__DATA FOR ANALYSIS__:
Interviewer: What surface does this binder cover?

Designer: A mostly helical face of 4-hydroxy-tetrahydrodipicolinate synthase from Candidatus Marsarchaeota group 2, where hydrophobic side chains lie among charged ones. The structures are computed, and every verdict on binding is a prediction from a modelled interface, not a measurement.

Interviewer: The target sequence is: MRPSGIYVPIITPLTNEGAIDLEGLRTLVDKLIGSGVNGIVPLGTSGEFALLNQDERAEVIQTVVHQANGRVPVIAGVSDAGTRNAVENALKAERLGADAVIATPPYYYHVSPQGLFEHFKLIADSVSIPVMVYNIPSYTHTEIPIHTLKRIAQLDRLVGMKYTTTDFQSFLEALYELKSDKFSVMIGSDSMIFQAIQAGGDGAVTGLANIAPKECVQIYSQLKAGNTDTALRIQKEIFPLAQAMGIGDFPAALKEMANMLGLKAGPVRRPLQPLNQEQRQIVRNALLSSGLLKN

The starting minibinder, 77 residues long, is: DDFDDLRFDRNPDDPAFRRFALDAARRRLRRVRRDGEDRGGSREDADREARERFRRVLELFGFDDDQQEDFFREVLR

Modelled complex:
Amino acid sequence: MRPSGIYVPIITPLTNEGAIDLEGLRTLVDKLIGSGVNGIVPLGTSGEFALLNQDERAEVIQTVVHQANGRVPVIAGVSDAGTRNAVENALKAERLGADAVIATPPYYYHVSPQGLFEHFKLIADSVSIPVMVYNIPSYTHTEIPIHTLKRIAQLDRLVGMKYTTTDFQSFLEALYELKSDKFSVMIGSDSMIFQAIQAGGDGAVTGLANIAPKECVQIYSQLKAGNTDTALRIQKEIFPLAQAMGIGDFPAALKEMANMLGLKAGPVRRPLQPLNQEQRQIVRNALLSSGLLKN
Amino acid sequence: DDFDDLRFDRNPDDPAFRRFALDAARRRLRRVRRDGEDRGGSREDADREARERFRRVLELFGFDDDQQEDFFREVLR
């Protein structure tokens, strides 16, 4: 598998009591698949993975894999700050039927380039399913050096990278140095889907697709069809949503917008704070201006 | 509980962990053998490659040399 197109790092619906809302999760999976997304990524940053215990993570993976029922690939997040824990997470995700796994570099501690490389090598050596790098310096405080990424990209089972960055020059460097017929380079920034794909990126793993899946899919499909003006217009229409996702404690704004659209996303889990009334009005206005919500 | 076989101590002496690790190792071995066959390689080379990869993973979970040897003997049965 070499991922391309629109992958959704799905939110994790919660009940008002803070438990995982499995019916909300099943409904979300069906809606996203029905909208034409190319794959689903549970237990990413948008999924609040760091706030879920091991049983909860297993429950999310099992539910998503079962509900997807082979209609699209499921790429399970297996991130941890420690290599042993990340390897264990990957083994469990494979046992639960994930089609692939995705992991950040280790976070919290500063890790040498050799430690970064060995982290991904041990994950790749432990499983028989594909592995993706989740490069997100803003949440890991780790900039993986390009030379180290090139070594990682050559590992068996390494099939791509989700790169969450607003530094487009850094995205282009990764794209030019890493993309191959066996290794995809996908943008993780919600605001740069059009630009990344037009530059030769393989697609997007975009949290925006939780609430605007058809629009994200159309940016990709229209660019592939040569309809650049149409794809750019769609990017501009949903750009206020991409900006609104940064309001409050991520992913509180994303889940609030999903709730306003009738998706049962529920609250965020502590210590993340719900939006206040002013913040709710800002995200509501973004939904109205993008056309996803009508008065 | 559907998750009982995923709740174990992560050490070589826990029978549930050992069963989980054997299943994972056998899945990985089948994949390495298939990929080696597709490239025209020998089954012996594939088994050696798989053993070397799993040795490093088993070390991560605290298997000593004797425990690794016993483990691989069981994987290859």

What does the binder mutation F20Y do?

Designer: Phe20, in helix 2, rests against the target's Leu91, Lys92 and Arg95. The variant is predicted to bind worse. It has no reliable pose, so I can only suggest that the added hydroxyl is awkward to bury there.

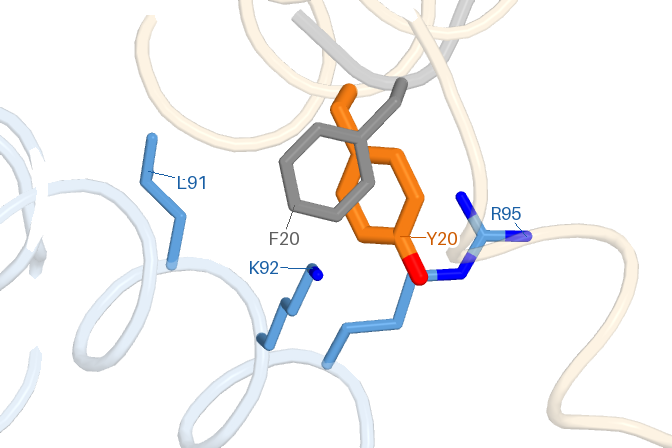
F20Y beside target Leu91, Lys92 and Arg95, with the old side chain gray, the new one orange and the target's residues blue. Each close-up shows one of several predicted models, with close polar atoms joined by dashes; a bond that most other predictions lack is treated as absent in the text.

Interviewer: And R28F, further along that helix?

* * *

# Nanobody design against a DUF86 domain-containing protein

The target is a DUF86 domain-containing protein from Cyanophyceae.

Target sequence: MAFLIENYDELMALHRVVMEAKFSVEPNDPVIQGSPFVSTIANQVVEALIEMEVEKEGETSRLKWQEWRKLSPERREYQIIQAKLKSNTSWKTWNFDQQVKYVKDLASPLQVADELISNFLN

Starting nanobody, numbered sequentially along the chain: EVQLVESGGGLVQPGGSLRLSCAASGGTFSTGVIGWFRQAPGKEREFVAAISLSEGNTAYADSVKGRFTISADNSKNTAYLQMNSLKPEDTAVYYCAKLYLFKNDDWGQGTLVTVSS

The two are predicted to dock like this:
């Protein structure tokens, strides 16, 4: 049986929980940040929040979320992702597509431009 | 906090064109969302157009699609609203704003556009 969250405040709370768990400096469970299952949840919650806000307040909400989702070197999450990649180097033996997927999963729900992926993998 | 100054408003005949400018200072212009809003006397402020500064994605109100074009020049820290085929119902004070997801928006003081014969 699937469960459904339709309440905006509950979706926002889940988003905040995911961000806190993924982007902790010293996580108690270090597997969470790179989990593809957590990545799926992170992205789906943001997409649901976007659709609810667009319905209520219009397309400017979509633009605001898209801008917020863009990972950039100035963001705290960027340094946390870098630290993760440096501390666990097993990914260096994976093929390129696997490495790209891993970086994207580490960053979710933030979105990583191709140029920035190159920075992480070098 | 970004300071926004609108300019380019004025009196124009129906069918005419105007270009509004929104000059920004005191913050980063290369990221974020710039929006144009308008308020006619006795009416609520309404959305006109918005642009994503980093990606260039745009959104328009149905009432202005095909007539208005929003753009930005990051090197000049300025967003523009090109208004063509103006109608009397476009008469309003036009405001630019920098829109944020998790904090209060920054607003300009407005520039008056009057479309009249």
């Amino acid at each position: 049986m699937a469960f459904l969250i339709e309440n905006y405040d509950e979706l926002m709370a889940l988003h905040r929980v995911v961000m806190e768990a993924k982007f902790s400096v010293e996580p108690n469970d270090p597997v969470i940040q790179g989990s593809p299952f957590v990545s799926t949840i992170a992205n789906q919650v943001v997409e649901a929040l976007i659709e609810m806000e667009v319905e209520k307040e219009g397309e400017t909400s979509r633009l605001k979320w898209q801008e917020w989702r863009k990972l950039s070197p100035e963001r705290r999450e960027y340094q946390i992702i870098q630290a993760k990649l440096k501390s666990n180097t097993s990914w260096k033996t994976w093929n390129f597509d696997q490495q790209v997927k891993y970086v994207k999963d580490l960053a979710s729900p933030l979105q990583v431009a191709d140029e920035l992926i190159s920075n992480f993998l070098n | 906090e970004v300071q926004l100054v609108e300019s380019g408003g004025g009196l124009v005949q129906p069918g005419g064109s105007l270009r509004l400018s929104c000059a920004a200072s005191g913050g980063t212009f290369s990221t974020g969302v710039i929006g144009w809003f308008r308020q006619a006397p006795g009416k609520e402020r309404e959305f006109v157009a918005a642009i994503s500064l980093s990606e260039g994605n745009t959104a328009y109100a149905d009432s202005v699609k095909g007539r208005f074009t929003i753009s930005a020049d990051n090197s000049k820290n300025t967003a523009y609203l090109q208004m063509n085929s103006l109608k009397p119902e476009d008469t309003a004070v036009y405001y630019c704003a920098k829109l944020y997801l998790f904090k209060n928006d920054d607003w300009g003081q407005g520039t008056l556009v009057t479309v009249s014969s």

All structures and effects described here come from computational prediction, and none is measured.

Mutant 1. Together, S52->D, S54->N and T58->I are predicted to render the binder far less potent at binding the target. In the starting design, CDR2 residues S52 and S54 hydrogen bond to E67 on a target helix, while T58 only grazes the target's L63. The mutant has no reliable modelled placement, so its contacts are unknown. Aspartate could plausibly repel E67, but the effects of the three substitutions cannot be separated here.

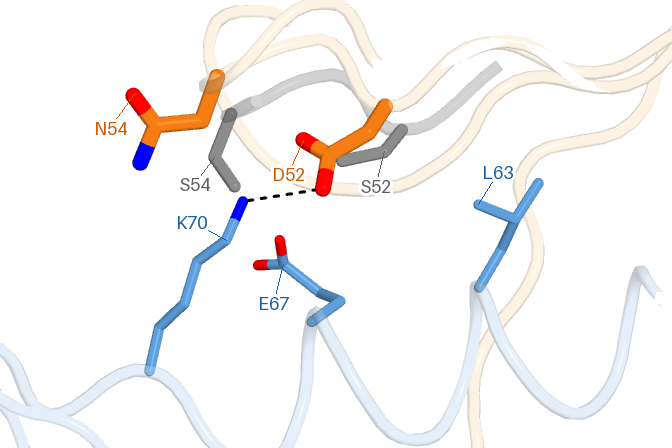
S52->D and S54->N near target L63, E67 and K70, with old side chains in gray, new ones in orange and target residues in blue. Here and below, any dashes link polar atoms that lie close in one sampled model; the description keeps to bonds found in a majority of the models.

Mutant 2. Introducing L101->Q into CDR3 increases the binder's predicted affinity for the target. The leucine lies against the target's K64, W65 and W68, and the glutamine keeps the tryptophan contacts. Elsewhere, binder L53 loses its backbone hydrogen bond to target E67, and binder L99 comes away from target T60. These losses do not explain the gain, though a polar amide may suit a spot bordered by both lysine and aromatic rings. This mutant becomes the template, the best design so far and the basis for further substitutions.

__WORK REQUEST__:
The entries above hold the needed span. Transcribe exactly the lines from the one with "The target is" to the one with "The two are", both included.

__REPLY__:
The target is a DUF86 domain-containing protein from Cyanophyceae.

Target sequence: MAFLIENYDELMALHRVVMEAKFSVEPNDPVIQGSPFVSTIANQVVEALIEMEVEKEGETSRLKWQEWRKLSPERREYQIIQAKLKSNTSWKTWNFDQQVKYVKDLASPLQVADELISNFLN

Starting nanobody, numbered sequentially along the chain: EVQLVESGGGLVQPGGSLRLSCAASGGTFSTGVIGWFRQAPGKEREFVAAISLSEGNTAYADSVKGRFTISADNSKNTAYLQMNSLKPEDTAVYYCAKLYLFKNDDWGQGTLVTVSS

The two are predicted to dock like this:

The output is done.